Q: There's been a lot of talk about three current megatrends in energy: decentralization, digitalization, and decarbonization. Can you address briefly what each of these entails, and what's driving this movement?
A: These three megatrends are deeply connected. First, broadly, people appreciate that decarbonization is critical if we are to address climate change in a meaningful way, and electricity is the sector that can be decarbonized most rapidly. Today, ever-improving economics are driving a secular expansion in the use of clean energy technologies, particularly wind and solar for power generation. Solar is especially important, because as a technology, it's unique. It can be effectively deployed at any scale, which adds flexibility to how power systems can be designed. It also provides end users with a new option for meeting their individual energy needs. People can choose solar on an individual, house-to-house basis.
In this way, decarbonization is connected to decentralization. It's not just individual households driving decentralization, either—in fact, commercial and industry users are now in the vanguard of distributed energy adoption. The ambition is to realize a future energy system that is cleaner, more decentralized, and has lower operating costs and higher resiliency.

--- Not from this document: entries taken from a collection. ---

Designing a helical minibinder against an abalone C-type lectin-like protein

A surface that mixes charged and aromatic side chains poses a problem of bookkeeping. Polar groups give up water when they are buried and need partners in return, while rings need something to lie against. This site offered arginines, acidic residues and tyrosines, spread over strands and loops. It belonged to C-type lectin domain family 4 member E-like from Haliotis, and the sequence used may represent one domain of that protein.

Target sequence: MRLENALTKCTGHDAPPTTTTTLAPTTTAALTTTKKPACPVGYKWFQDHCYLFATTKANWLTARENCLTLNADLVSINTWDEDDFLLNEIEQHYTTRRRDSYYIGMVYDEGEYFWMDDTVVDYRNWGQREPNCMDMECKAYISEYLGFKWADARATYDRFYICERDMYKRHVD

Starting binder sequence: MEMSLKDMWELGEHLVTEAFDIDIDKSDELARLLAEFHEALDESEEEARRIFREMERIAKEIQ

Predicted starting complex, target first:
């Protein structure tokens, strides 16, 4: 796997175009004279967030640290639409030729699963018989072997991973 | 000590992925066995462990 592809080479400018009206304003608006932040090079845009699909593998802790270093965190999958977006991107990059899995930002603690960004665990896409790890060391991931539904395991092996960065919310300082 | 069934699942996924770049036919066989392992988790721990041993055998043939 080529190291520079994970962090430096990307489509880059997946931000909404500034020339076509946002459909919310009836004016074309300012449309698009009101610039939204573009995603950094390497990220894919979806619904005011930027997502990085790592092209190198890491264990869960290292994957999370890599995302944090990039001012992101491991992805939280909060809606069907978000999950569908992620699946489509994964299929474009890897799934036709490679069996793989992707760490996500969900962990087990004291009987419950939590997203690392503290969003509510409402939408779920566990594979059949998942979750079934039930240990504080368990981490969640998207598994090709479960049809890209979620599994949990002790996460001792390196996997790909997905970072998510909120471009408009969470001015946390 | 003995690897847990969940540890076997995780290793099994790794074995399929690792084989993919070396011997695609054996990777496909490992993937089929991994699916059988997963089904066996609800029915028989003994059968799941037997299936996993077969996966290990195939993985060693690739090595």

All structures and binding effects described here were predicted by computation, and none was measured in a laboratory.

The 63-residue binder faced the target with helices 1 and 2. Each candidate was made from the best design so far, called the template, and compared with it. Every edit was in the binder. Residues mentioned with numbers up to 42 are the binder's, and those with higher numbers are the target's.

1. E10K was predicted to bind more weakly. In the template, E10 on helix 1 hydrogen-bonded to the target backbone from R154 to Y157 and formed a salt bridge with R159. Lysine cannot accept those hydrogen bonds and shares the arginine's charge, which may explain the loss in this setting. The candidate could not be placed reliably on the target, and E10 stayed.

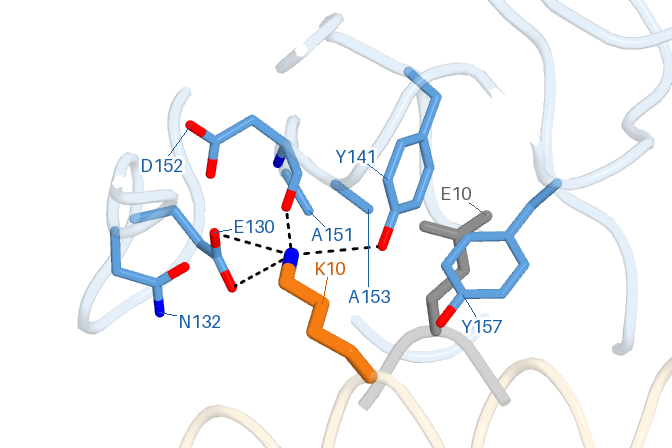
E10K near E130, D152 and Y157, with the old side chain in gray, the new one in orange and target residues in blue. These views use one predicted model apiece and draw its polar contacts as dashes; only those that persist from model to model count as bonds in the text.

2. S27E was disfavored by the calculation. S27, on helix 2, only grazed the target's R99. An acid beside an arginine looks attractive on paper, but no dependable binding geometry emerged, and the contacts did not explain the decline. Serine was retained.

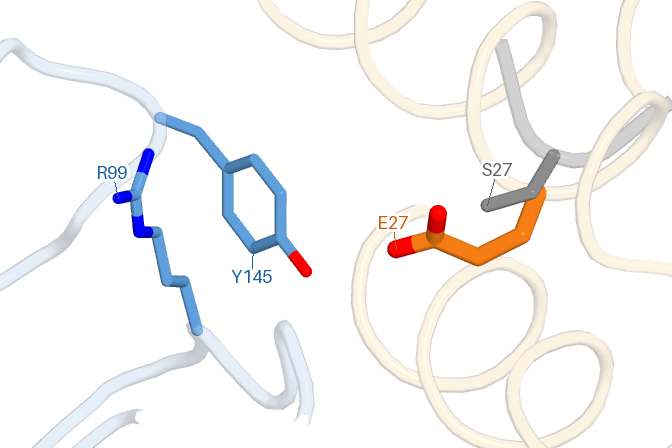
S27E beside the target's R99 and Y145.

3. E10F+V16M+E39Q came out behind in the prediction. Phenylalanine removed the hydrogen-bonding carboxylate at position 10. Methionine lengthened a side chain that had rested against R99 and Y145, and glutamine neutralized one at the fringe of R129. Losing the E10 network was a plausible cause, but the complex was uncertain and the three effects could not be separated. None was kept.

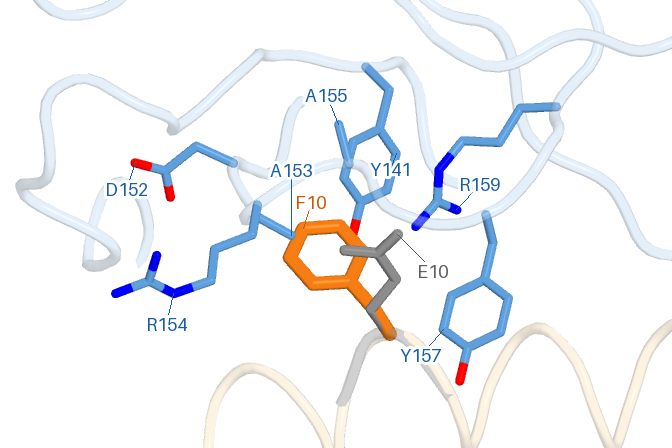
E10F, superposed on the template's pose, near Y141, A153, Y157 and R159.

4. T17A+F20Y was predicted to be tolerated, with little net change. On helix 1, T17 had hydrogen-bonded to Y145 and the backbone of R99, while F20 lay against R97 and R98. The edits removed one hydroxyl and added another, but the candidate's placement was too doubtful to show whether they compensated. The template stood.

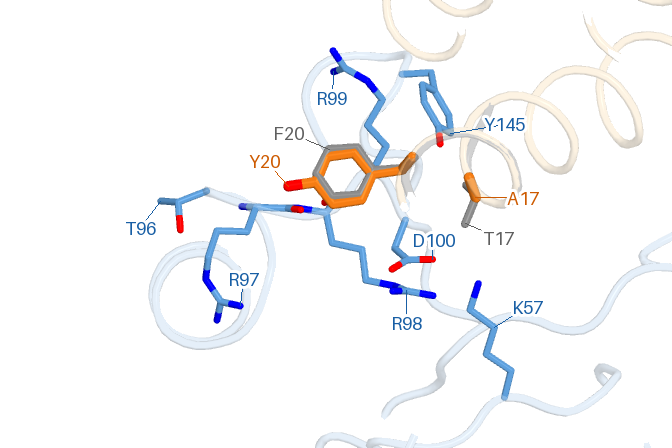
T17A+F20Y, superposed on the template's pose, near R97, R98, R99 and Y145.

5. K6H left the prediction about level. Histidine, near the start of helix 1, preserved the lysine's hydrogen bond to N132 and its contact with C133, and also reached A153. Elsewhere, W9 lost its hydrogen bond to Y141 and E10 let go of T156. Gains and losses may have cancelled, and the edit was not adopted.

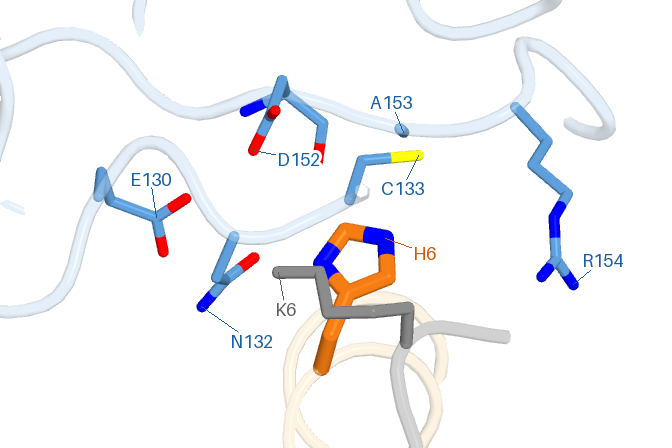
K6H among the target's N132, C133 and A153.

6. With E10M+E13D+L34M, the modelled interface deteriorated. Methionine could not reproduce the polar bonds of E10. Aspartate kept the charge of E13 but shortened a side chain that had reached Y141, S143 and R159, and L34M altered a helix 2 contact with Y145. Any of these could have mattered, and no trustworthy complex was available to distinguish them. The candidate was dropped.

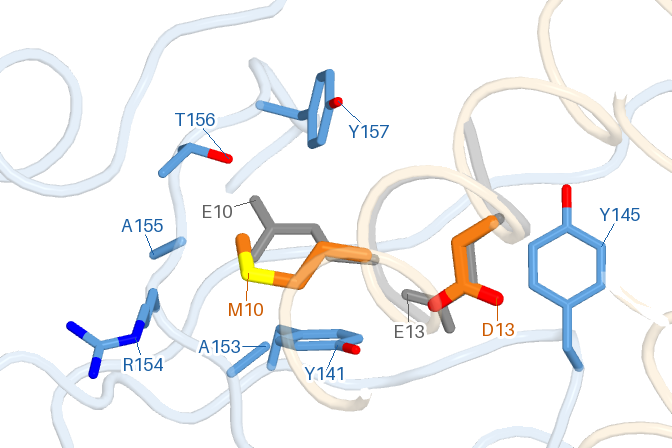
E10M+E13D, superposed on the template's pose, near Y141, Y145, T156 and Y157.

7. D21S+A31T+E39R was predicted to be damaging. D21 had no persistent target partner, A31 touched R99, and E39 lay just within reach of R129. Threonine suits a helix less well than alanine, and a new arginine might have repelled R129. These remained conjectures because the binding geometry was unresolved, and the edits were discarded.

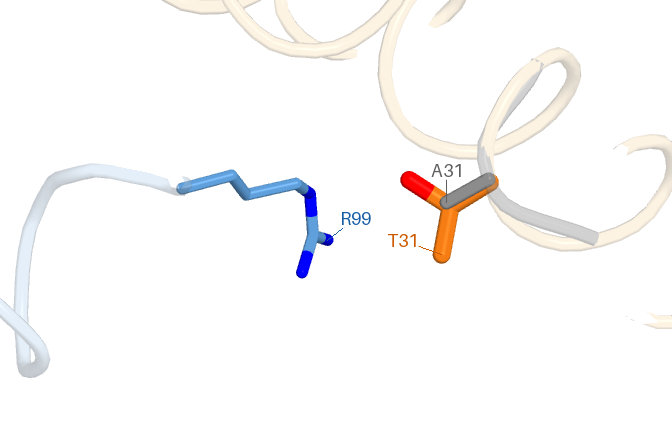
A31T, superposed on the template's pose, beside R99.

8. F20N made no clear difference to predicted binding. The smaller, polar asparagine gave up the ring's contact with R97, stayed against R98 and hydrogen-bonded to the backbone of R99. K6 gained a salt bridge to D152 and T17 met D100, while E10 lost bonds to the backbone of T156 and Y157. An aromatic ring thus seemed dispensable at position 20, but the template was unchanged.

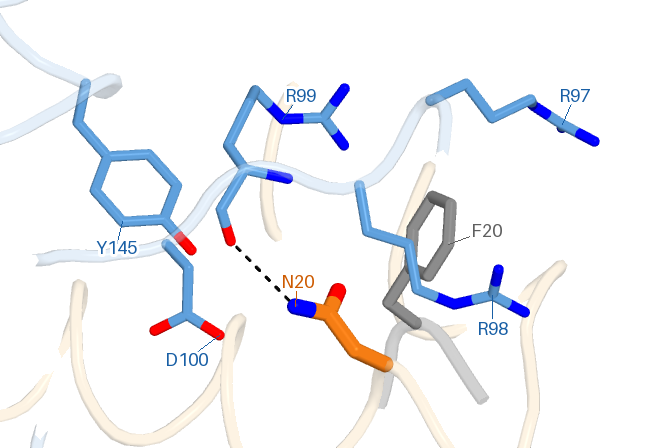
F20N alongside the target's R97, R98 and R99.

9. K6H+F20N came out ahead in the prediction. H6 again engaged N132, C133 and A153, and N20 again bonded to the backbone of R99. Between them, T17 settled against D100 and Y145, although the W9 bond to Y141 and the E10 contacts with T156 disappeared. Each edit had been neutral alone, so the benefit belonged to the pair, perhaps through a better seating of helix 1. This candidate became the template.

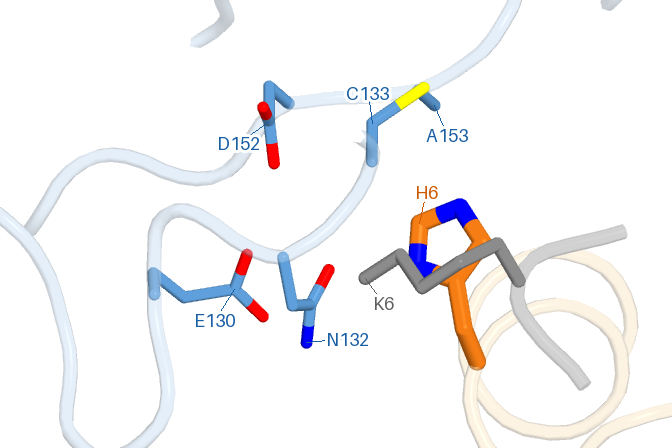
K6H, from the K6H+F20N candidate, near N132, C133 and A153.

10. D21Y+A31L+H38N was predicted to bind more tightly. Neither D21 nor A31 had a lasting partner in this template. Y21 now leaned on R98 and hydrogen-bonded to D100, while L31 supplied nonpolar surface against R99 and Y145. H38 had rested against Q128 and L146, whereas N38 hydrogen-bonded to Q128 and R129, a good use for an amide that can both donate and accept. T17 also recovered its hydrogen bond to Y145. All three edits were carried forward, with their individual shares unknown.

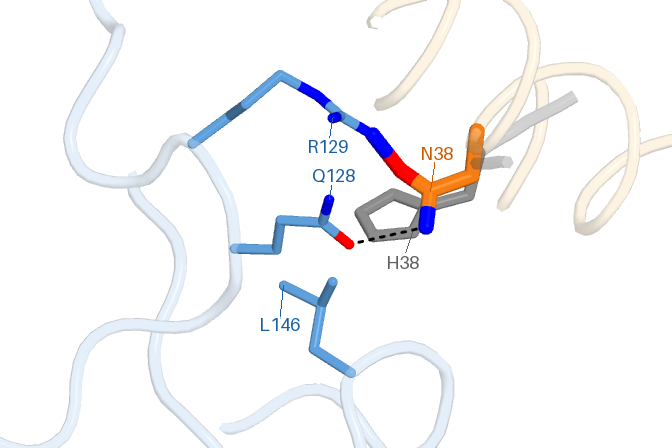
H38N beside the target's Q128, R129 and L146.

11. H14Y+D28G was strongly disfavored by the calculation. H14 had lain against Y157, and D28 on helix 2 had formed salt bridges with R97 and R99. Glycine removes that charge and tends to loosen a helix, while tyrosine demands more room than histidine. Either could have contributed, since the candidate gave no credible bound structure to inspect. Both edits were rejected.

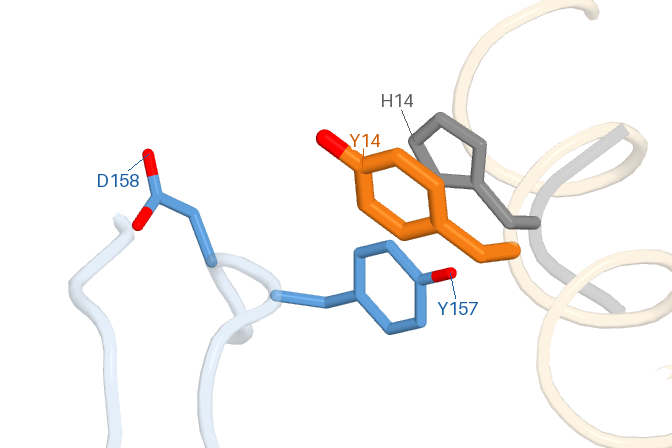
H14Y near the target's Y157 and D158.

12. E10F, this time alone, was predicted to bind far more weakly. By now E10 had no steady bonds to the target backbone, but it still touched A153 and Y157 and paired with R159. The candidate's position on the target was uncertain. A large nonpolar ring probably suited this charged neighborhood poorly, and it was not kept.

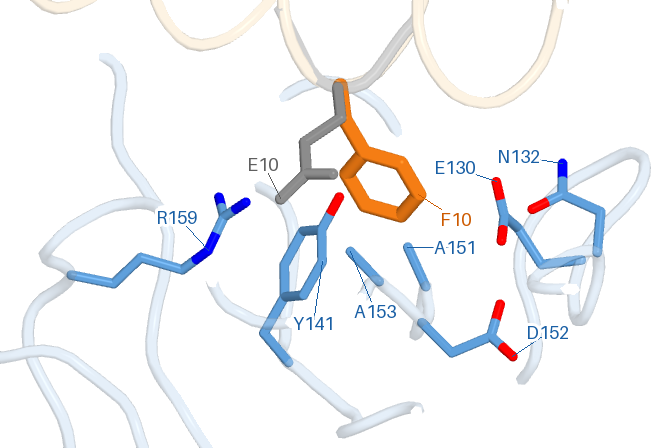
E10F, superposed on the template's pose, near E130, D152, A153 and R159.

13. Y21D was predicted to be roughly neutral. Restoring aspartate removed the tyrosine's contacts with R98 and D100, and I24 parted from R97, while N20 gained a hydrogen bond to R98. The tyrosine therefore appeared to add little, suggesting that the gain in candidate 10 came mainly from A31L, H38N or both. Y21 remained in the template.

This is where digitalization comes in. Having these new assets connected to the system is one thing, but you need to be able to control and coordinate them in real time if their efficiency and resiliency potential is to be fully realized.
Q: How do you see electricity customers' behavior changing, and what does this mean for utilities?
A: Historically, consumers had very little choice in how they got their electricity. Then, starting in the '90s, the restructuring of the energy industry and the introduction of retail choice meant that consumers gained the ability to choose from whom they bought their electricity. However, the modes of generation were still traditional ones. Today's improved technology means people have much more choice now in terms of not just who supplies their power, but also how it is generated. There's a subset of the public that actively seeks that greater choice. They're interested in the environmental impact of their energy decisions. Cost-effectiveness and added resiliency are also important drivers behind this desire for greater diversity in energy services.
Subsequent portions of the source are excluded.